Which work is a video game set in an empty office environment that feels unsettling because it is abandoned and endless?

Explanation:
A game can feel unsettling by placing you in a familiar, everyday space that has been drained of life and purpose, turning a mundane setting into a maze of endless depth. The Stanley Parable does this most clearly: it drops you into a ordinary office building with rows of desks, white walls, and flickering fluorescent lights, and then strips away any sense of normal activity. The corridors loop, rooms repeat, and the sense that the place goes on forever without meaning is what creates the eerie vibe. The tension comes from navigating this sterile world while a narrator guides—or contradicts—your choices, highlighting how empty space and control (or the illusion of it) can feel unsettling in themselves. While other options don’t fit as well, it’s worth noting that The Backrooms also plays on endless, uncanny spaces, yet its core identity isn’t as tightly tied to a concrete office environment as The Stanley Parable is. Artschwager’s piece is a visual artwork, not a video game, and Kant on beauty is a philosophical text, not a game.

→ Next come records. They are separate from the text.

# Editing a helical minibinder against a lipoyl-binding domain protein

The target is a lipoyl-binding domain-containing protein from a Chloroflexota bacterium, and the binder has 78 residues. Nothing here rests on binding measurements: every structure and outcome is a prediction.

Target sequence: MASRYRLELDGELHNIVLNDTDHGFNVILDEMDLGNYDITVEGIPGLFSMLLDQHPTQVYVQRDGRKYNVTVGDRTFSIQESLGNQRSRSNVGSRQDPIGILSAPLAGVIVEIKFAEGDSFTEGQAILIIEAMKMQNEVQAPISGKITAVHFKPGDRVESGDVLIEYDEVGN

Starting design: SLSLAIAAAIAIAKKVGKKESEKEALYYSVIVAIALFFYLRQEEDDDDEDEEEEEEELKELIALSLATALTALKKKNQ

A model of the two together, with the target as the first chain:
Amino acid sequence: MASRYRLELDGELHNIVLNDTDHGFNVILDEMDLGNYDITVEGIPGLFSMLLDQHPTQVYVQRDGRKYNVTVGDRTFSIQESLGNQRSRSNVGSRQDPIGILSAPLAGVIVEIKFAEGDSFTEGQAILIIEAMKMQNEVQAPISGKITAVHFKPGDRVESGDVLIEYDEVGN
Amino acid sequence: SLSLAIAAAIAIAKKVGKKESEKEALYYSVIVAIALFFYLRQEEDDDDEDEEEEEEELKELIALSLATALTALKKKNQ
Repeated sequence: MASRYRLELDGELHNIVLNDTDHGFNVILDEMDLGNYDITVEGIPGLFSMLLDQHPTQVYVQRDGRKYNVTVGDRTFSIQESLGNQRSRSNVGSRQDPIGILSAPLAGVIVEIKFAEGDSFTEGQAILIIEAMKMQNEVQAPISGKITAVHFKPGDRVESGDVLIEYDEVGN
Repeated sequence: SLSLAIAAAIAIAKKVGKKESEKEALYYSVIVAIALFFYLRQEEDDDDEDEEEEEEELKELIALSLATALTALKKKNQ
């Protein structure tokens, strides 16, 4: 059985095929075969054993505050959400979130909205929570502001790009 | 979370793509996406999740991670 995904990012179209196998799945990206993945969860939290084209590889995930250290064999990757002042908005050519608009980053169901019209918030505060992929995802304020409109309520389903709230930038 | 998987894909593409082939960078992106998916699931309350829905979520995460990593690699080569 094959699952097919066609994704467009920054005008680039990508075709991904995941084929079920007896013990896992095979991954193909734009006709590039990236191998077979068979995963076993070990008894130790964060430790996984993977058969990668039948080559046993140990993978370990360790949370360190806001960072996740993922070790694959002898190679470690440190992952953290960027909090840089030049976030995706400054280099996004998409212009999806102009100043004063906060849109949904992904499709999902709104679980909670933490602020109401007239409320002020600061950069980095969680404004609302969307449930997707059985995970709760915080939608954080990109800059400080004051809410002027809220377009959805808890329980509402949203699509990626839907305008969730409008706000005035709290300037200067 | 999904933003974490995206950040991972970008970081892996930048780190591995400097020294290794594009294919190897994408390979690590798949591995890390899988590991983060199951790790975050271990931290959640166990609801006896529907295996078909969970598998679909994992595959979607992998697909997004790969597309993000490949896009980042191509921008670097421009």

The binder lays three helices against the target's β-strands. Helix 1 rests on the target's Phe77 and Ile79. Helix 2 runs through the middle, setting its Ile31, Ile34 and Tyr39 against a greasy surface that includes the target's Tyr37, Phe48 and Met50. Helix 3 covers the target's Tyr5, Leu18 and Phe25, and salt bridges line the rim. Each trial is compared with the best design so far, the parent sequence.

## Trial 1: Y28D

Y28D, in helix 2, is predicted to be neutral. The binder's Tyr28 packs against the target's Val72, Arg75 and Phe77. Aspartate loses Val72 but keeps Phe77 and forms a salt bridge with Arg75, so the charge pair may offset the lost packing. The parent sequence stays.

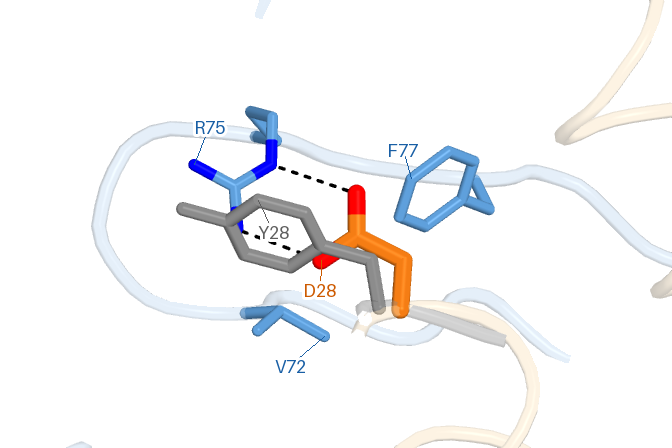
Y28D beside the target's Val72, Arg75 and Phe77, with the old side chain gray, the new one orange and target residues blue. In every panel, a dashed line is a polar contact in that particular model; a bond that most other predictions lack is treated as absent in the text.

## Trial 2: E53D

A game can feel unsettling by placing you in a familiar, everyday space that has been drained of life and purpose, turning a mundane setting into a maze of endless depth. The Stanley Parable does this most clearly: it drops you into a ordinary office building with rows of desks, white walls, and flickering fluorescent lights, and then strips away any sense of normal activity. The corridors loop, rooms repeat, and the sense that the place goes on forever without meaning is what creates the eerie vibe. The tension comes from navigating this sterile world while a narrator guides—or contradicts—your choices, highlighting how empty space and control (or the illusion of it) can feel unsettling in themselves.

While other options don’t fit as well, it’s worth noting that The Backrooms also plays on endless, uncanny spaces, yet its core identity isn’t as tightly tied to a concrete office environment as The Stanley Parable is. Artschwager’s piece is a visual artwork, not a video game, and Kant on beauty is a philosophical text, not a game.